Hip dysplasia is a condition where the hip joints have a poor shape, which leads to excessive friction and knocking with each step. Over time, this creates inflammation, which in turn, leads to early arthritis. The earliest hint of hip dysplasia in a young dog is hind leg lameness. Initially, this may improve with rest, but then recur when the dog exercises. As the condition progresses and secondary changes occur, the dog may become permanently in pain.

Management with appropriate pain relief is essential from humane reasons. Sadly, the issue can become so severe that the dog’s mobility is severely impacted. In these cases, the gold standard is hip replacement surgery, which is highly effective but costly.
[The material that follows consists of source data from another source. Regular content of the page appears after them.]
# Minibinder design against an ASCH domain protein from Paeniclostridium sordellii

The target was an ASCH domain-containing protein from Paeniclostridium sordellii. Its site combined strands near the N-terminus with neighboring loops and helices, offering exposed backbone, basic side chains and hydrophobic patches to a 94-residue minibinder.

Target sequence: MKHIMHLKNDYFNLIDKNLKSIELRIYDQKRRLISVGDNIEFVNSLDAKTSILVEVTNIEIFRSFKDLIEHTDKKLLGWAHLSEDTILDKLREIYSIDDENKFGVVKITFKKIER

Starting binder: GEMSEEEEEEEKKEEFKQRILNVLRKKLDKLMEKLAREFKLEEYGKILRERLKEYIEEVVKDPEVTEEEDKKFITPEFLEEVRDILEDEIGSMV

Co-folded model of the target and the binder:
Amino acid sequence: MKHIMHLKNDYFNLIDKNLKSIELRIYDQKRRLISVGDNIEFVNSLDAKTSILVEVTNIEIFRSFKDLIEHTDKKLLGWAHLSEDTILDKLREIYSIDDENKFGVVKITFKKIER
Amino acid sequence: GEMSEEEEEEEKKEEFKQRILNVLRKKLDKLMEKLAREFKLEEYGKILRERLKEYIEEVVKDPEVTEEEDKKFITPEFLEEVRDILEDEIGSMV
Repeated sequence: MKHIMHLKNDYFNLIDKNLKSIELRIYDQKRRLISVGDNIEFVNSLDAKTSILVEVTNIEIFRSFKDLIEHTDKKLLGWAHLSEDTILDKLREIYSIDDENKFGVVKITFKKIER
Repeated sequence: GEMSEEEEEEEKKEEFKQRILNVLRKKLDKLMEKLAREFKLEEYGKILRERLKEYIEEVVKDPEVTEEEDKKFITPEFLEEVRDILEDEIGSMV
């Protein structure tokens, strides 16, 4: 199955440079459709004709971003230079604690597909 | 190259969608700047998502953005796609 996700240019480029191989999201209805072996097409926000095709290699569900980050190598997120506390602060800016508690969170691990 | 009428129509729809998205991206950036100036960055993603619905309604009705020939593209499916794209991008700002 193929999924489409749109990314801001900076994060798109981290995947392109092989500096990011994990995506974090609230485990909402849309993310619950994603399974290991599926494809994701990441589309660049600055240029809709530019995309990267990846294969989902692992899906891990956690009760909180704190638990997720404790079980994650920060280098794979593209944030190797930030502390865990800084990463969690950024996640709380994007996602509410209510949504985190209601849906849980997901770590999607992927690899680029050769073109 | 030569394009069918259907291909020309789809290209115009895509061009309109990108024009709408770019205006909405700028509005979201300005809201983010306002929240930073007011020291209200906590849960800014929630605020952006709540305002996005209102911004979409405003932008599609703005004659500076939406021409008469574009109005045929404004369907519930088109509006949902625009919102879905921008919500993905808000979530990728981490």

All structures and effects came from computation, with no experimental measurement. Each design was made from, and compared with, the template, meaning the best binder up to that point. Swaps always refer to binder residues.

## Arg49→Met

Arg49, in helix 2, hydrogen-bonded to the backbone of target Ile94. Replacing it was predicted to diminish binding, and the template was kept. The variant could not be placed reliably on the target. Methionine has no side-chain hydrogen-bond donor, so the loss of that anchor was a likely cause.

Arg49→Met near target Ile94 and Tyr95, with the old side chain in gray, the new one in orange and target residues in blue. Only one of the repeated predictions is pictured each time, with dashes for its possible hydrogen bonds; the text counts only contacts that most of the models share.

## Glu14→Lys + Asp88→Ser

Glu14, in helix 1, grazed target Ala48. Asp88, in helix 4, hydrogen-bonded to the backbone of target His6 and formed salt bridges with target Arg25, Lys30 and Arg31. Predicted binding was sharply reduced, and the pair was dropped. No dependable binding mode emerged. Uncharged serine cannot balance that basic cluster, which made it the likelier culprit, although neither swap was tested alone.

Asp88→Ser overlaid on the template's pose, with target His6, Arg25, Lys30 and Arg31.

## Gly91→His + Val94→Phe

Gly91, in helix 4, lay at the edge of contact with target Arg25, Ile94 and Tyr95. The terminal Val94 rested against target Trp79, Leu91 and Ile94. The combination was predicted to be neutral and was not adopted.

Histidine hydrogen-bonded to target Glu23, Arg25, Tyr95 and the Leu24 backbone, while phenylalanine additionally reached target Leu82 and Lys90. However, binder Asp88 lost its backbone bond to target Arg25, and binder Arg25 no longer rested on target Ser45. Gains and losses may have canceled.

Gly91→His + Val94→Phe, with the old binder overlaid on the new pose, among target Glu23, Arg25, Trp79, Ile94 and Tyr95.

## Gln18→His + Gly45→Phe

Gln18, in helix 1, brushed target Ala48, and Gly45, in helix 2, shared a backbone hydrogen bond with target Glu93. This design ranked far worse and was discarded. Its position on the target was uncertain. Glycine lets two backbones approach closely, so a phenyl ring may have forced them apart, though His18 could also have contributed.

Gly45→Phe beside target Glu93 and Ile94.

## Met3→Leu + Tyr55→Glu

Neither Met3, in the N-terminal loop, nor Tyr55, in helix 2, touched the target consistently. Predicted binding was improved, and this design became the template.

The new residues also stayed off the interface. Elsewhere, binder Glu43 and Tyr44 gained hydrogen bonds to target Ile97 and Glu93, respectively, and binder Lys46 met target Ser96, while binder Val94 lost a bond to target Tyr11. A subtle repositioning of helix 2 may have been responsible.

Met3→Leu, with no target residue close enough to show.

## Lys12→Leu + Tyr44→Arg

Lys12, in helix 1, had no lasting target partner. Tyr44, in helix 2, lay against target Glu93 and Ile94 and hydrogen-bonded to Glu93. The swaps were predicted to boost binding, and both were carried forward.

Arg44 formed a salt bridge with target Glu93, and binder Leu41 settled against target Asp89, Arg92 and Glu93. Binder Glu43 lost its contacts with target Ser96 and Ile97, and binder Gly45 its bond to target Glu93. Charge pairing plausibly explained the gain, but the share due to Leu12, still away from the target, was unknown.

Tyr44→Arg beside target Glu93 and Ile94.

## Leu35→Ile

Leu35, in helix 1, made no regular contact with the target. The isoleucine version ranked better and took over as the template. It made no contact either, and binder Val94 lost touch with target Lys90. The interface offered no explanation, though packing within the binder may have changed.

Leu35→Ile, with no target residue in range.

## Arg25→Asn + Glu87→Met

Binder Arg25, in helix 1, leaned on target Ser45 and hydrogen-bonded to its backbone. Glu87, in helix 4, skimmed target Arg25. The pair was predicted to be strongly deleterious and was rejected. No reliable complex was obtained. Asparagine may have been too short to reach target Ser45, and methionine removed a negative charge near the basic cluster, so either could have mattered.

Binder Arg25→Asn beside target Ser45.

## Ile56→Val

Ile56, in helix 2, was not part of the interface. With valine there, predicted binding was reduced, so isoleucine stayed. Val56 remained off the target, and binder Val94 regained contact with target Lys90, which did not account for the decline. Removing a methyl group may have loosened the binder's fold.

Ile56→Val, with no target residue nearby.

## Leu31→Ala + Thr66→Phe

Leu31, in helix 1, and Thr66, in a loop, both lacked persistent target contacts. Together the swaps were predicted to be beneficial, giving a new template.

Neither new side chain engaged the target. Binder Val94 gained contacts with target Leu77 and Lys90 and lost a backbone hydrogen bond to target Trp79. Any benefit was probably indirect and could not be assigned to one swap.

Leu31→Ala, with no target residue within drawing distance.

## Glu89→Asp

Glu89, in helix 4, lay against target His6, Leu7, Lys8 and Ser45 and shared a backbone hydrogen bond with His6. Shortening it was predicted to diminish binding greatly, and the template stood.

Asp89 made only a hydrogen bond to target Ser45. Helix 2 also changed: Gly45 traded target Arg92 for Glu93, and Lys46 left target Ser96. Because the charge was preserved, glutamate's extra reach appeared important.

Underactive Thyroid Glands

The thyroid glands produce a hormone that governs metabolic rate. When too little hormone is present in the dog’s blood stream, their metabolism runs too slowly. Signs of this include a lack of energy, a thin patchy coat, and wanting to lie in warm places. Another important consequence is a tendency to gain weight. Happily, hypothyroidism is treatable once identified. A simple daily tablet of supplementary thyroid hormone allows the dog to lead a normal active life.

Skin Allergies

The Turkish Pointer can suffer from allergies to common grasses and pollens found in the environment. The symptoms manifest as itchy skin, meaning the dog itches and scratches excessively. Not only is this uncomfortable for the dog but they often damage the skin so much that secondary infections set in.

There are now a range of highly effective medications that help control the symptoms of allergic skin disease. However, as with many modern medicines, they are expensive. With therapy being lifelong, this can mount up to a considerable financial burden.

Exercise and Activity Levels

This is a working dog through and through, and plenty of exercise is essential. When kept as a pet, they must be allowed at least one hour of off-lead active running and chasing, twice per day. Not to do so risks them becoming bored and developing antisocial habits, such as digging, chewing or even barking.


A short-coated breed they require little by way of grooming. However, regular brushing is advised as it helps spread the natural oils that waterproof the coat. Avoid over-bathing these dogs, as it strips out the essential oils, and instead, wash only when essential.

Famous Turkish Pointers

An unsung hero, the Turkish Pointer is waiting for someone to make him famous.


When a dog represents just 0.015% of the dogs found in their native country, it would be foolish to outbreed and create hybrids. Instead, breeding aims to maintain purity of the Turkish Pointer and support the numbers of this rare breed.